这张脸,不是别的,正是那个,在宫宴上,一歌醉人的柳玉晶,想着夏暖燕的话,柳玉晶跪坐在那里,说不上消沉,说不失落,也沒有快感,半晌,她才从地上站起來,拍打身上的尘土,转身,离去。
在來月城之前,柳玉晶听到,有两段关于夏暖燕的话。
一个是说,“夏暖燕生性狂野,恃着多读点书,就在宫里,胡作非为,枉造命案,天生最会做的事,就是,明明自己是小人,却在那野,故扮清高,而她手法高明,骗倒了所有人,包括英明神武的楚康王,这人不除,心难舒,况且,夏暖燕嫁君世诺,她诡计多端,终不是一件好事。”
二则,就简单多了。
“北有佳人,天资聪慧,生性喜善,乐于助人,有些事,可为,便为,不可为,便不为,最重要的是,她心细如尘,做事果断,虽知事情多变,但心意明决。
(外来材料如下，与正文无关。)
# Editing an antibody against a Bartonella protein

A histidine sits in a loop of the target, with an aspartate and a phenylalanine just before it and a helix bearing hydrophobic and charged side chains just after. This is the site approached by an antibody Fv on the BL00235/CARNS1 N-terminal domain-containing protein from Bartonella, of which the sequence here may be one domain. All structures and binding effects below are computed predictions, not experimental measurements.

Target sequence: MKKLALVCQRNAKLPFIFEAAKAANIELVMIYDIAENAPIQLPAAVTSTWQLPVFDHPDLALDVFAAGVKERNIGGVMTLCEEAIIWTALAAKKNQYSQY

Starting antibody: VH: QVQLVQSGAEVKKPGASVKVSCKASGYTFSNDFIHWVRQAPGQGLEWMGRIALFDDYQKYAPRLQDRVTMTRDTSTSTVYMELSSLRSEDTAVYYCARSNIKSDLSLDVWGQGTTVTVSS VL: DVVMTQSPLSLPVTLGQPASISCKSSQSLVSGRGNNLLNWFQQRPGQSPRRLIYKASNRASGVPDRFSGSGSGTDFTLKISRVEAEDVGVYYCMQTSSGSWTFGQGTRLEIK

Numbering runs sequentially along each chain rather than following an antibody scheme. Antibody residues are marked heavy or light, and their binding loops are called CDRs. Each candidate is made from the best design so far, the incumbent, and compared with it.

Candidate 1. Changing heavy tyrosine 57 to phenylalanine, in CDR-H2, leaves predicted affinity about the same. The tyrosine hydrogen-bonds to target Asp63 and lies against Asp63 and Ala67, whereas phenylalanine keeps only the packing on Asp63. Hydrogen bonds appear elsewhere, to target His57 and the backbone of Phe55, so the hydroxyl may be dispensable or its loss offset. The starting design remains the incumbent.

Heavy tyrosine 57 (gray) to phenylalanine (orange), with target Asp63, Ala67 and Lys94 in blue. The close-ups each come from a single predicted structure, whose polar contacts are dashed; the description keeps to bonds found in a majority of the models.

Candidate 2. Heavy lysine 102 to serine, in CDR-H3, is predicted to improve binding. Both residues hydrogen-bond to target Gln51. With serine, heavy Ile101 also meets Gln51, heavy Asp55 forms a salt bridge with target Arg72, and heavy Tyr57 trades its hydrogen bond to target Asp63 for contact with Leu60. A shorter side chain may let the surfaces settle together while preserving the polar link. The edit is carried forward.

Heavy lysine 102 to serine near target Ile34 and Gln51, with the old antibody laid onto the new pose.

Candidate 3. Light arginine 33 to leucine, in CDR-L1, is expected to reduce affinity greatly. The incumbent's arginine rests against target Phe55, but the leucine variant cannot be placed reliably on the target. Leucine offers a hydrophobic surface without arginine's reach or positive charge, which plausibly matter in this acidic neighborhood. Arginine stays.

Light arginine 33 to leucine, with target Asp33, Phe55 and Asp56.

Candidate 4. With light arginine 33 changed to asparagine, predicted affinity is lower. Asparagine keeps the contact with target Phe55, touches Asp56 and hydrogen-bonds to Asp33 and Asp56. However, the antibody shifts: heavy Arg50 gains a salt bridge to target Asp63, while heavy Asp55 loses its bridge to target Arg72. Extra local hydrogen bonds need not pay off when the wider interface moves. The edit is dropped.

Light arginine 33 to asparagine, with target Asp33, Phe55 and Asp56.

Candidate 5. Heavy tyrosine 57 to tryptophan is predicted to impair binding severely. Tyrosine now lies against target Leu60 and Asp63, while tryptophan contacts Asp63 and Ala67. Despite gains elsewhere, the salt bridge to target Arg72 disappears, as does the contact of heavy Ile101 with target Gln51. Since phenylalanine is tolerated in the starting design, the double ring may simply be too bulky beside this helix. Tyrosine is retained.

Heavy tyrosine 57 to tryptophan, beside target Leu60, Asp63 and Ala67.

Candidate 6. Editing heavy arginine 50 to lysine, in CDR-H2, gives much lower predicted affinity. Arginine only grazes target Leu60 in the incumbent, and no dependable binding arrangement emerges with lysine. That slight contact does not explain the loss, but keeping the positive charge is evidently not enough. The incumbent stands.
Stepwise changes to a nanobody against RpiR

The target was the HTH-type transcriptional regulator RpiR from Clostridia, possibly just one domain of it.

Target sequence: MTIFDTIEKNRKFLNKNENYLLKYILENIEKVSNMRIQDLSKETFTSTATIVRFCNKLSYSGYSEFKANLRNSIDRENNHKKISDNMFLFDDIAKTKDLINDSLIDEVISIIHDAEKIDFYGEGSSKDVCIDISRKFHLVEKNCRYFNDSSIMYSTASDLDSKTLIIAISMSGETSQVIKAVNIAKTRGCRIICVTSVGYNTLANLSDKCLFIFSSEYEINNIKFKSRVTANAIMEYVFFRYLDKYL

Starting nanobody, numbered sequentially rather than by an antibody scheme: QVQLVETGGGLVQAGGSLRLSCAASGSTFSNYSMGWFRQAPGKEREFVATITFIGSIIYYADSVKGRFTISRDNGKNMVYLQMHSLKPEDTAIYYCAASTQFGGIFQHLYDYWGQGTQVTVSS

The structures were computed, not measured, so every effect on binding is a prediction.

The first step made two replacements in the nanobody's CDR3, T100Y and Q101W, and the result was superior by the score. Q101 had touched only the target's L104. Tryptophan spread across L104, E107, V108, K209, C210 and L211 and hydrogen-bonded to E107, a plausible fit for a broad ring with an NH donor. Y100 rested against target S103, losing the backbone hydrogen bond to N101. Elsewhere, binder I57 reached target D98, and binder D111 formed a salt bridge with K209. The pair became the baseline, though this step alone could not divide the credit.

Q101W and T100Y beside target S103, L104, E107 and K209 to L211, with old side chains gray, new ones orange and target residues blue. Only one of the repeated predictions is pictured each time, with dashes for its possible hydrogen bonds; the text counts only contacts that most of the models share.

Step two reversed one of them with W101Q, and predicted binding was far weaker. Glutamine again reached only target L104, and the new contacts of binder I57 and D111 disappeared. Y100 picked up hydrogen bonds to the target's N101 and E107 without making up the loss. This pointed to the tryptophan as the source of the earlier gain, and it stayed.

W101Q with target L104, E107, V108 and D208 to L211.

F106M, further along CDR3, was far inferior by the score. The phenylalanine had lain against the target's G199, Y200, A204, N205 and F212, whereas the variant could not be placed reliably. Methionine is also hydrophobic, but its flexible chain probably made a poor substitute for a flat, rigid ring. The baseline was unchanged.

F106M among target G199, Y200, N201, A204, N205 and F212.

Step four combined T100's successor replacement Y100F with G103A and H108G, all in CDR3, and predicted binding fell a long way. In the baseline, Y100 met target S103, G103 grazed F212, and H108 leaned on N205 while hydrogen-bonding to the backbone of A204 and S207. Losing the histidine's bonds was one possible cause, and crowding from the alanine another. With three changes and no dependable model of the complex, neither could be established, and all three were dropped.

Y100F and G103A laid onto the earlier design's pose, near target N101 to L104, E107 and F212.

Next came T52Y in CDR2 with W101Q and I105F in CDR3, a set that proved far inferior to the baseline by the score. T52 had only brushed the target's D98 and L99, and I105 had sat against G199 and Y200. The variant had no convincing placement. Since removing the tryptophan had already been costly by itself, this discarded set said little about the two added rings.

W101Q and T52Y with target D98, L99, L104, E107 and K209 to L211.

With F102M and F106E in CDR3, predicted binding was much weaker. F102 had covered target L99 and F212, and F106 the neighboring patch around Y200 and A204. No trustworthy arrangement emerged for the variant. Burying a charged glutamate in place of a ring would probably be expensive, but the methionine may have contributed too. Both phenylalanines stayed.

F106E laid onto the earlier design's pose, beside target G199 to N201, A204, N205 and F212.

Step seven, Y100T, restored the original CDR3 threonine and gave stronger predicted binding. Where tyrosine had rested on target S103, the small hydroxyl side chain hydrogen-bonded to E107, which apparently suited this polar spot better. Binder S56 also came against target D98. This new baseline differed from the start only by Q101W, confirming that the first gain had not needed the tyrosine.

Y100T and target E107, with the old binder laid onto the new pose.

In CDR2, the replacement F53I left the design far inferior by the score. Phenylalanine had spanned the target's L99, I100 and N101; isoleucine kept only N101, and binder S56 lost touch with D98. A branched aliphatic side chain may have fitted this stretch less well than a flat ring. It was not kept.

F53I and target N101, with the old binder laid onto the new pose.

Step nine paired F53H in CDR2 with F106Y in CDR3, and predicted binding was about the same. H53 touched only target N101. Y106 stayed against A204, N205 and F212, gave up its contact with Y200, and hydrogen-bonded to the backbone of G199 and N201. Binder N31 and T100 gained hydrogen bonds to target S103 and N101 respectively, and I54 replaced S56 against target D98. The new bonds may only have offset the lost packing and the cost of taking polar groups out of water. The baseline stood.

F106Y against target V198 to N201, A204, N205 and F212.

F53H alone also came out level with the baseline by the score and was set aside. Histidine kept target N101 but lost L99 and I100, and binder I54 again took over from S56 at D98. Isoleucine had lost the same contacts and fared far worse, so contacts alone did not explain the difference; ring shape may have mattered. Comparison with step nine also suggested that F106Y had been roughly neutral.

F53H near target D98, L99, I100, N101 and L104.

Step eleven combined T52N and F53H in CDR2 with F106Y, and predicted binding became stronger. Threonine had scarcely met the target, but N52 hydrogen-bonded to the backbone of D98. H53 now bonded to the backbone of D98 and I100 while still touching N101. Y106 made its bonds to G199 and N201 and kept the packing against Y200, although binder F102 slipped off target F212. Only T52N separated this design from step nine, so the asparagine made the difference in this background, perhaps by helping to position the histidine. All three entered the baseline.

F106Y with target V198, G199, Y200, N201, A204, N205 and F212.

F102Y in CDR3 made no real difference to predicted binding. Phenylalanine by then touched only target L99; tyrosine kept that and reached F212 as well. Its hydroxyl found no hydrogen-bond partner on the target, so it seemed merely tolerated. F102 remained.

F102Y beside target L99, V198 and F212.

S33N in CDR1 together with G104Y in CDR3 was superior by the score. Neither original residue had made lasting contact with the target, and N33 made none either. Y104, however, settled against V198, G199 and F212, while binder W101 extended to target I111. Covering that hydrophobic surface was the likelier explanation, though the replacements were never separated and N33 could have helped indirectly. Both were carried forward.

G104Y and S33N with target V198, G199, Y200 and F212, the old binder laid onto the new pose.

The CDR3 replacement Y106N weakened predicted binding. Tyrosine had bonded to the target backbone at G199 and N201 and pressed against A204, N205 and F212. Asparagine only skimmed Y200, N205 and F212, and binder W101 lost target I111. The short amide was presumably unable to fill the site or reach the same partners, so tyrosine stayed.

”
柳玉晶想,如今,她是不是,也要对夏暖燕心生好感了呢喃,毕竟,她也算救了自己一命,能在这种情况下,救世主敌人一面的,除了夏暖燕,她想,再也沒有别人的人了,至少,沒有人比夏暖燕,更傻傻的惜他人性命了!
君世诺和楚康王他们对面坐着,君世诺嘴角一直含笑,楚康王调侃的说,“我们庄王爷这是怎么了,一副轻浮样,我还敢把政事交到你手上吗?”
“公归公,私归私,我怎么了吗?”君世诺喝下一杯洒,“昨天让你们担心了,清风也不该太张扬的,看,弄得整个月城都以为,我和暖燕怎么着了。”
“幸好沒怎么着,暖燕才刚从死里逃得生,要真有什么事,就不好了。”楚康王认真的说。
楚少羽细想了许久,他奇怪的看着君世诺,“暖燕不是身体还沒完全良复,你说,她一个人,大老远的,非要去什么云來寺呢?”
君世诺双目一搁,转而又温笑,“她兴许是想去还愿吧,还是不笑歌,说要和她一起去來着,后來又不去了。”
顿了顿,君世诺继续说,“我就是不明白,暖燕从來就不树敌的,为何,那么么多人想要她的命呢,到底到,是因为她是靖国公主,还是个人的原因?”
楚康王一副心事重重的样子,拍着君世诺的肩,“这的确是个深思的问題,不过,我们现在,更重要的,不是说暖燕的安全,而是国家政事,现在,父王不在了,下面那些小国也开始乱窜了,得想个办法。”
三人对视一下,相视而笑,笑得都很淡,很随意,似乎都做好了,迎接一场随即而來的硬战。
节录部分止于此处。